Questa Corte ha ripetutamente affermato che ‘ l’art. 8 della Tariffa, contemplando tra i provvedimenti giudiziari assoggettati ad imposta di registro anche «i provvedimenti di aggiudicazione e quelli di assegnazione, equiparandoli ai provvedimenti di definizione del giudizio», ha inteso riferirsi specificamente all’istituto previsto dall’art. 505 c.p.c. e dagli artt. 529, 539, 552 e ss. e 588 c.p.c., dal momento che è da presumere che quando una norma di diritto tributario fa riferimento ad un istituto privatistico o processual civilistico, adotti anche la definizione che di tale rapporto abbia dato la legge civile o processuale civile. In tal modo, i provvedimenti di aggiudicazione e quelli di assegnazione sono stati equiparati, ai fini tributari, ai provvedimenti decisori in considerazione del profilo di specificità che connota quegli atti e che deve individuarsi nell’effetto traslativo di uno specifico bene (mobile, immobile o credito) che con essi si realizza (Cass., Sez. 5, n. 16022 del 2005, Rv. 58515101). La natura traslativa dell’ordinanza di assegnazione è stata costantemente affermata dalla giurisprudenza di legittimità, la quale ha ripetutamente statuito che «l’ordinanza di assegnazione del credito pignorato, emanata a seguito della positiva dichiarazione del terzo, rappresenta, per la sua natura liquidativa e satisfattiva, l’atto finale e conclusivo del procedimento di espropriazione verso terzi, determinante il trasferimento coattivo del credito pignorato dal debitore esecutato al creditore del medesimo, nonché il momento finale e l’atto giurisdizionale conclusivo del processo di espropriazione presso terzi» (Cass., Sez. 3, n. 19394 del 2017, Rv. 645386-01; Sez. 6-1, n. 11660 del 2016, Rv. 640208-01; Sez. 1, n. 7508 del 2011, Rv. 61749001)’ (Sez. 5 – , Ordinanza n. 7306 del 16/03/2021, Rv. 660879 01)…. ‘ (Cass. n. 577/2025, nonché Cass. 27265/25).

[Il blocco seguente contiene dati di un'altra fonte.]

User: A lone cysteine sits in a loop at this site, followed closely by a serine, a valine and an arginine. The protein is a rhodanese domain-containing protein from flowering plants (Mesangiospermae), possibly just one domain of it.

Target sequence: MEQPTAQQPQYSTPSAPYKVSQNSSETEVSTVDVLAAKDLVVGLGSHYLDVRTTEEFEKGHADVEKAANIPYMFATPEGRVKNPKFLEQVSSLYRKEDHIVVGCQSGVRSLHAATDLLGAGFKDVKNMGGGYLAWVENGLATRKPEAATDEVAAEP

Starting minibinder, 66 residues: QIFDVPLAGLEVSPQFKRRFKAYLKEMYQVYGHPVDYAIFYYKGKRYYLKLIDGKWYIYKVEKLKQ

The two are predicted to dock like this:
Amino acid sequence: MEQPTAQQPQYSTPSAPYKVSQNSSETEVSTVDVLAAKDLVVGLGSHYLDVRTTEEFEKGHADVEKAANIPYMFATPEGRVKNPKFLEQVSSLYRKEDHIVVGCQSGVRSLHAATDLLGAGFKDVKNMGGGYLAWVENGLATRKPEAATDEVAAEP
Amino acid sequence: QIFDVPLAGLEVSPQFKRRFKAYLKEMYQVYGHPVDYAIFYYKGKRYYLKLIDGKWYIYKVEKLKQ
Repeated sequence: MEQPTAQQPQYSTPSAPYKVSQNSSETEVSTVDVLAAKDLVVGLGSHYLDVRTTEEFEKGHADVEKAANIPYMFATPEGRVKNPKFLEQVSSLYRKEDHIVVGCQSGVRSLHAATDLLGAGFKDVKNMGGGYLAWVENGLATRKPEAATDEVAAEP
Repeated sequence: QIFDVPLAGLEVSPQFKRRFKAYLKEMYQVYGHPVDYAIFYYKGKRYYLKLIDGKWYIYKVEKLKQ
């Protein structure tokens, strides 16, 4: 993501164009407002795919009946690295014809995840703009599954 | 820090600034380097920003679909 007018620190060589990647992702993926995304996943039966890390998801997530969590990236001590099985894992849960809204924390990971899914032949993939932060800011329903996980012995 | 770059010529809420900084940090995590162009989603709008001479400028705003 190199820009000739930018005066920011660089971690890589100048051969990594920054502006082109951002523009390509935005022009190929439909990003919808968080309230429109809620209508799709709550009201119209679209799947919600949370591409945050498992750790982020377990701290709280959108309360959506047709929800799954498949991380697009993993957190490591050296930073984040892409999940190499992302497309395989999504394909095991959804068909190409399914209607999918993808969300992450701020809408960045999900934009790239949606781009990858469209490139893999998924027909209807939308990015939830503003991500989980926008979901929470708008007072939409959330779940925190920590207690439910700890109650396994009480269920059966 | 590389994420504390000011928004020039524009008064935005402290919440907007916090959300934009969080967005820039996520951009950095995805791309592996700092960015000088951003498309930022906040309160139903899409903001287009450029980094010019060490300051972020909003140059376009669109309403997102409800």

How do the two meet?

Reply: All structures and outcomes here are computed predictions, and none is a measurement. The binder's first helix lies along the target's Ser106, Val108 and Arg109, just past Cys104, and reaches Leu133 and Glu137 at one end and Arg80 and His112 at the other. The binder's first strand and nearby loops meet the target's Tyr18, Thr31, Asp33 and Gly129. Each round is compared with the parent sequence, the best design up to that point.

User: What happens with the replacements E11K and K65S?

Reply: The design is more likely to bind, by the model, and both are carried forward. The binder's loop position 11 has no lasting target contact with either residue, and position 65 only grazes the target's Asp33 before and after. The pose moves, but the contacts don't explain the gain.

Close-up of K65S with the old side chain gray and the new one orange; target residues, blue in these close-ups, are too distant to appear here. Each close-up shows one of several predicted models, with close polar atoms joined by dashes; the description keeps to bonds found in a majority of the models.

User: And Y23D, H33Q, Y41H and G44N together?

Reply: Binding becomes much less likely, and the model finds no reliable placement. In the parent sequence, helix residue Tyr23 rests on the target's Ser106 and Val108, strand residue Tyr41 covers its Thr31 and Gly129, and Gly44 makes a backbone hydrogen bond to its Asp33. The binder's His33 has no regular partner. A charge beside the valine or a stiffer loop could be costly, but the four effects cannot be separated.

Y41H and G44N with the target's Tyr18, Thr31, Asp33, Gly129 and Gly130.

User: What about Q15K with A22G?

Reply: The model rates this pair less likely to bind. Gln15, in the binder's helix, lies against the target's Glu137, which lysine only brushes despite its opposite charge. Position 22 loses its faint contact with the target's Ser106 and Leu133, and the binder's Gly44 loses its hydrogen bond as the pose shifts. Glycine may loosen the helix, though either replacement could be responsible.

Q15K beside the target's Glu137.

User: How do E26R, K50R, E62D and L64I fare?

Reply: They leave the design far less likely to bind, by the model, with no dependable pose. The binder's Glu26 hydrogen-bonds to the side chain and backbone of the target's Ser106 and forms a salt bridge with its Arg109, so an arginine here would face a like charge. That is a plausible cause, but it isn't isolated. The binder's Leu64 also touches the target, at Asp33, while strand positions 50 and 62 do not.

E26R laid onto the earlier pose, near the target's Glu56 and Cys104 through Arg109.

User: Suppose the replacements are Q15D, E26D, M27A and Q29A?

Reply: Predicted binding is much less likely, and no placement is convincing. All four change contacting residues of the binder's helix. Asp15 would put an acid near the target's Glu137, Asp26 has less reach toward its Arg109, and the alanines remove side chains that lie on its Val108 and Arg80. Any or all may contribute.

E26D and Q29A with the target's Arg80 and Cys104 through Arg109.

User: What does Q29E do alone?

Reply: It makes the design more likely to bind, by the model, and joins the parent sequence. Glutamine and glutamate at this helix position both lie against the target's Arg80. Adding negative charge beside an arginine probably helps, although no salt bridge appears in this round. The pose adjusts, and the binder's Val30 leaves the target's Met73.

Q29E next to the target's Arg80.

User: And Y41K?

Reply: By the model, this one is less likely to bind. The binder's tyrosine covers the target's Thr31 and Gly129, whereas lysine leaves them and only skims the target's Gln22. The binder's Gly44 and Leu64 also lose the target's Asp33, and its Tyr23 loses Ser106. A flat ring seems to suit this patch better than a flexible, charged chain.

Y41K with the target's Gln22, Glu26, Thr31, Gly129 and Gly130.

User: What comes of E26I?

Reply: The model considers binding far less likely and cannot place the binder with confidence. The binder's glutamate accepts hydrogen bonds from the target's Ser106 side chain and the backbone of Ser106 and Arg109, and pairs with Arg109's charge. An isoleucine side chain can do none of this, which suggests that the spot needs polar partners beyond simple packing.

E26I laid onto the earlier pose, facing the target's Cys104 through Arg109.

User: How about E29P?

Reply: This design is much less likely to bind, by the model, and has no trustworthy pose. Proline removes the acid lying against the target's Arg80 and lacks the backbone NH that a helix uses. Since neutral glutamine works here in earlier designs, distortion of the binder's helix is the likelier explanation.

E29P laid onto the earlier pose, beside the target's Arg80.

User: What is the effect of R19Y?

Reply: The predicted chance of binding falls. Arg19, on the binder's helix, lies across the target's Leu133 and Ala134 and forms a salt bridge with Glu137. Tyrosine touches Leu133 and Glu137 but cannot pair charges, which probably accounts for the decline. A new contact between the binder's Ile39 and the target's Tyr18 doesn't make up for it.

Pertanto, correttamente l’Amministrazione finanziaria ha liquidato l’imposta in questione sulla base dell’aliquota proporzionale prevista , per le cessioni di credito, dall’art. 6 della Tariffa Parte Prima, allegata al d.P.R.
n. 131/1986, applicando nella specie l’art. 8, lett. a) della citata Tariffa, intendendo questa Corte dare seguito all’orientamento maggioritario, da ultimo ribadito, che riconosce natura traslativa all’ordinanza di assegnazione dei crediti in sede di procedura esecutiva mobiliare.
Né una diversa conclusione si ritiene argomentabile sulla scorta della pronuncia (Cass. n. 9400/07) utilizzata dal giudice d’appello a sostegno della propria decisione, atteso che, come già chiarito da questa Corte nell’ordinanza n. 7306/2021, la sentenza n. 9400/07 ha escluso che l’ordinanza di assegnazione di crediti ai creditori dei beni pignorati presso terzi ‘ contenga una statuizione di condanna (al pagamento di somme o alla consegna di merce), essendo finalizzata «alla mera attuazione di un titolo esecutivo, secondo un piano di riparto concordato», con la conseguenza che essa non rientra tra le ipotesi di cui all’art. 8, lett. b) della Tariffa alle quali si applica l’imposta di registro in misura proporzionale. La medesima pronuncia non ha, tuttavia, affrontato la questione relativa alla efficacia traslativa dell’ordinanza di assegnazione e dunque la sua riconducibilità alle ipotesi di cui all’art. 8, lett. a) della Tariffa ….. Piuttosto, in quell’occasione, si è precisato che, costituendo l’imposta di registro un’imposta d’atto, in caso di provvedimenti plurimi dell’autorità giudiziaria, «ciascuno ha propria ed autonoma veste a fine impositivo», con la conseguenza che «deve aversi riguardo al contenuto del solo provvedimento (ordinanza di assegnazione) della cui registrazione si tratta»…. (Cass. cit. n. 577/2025).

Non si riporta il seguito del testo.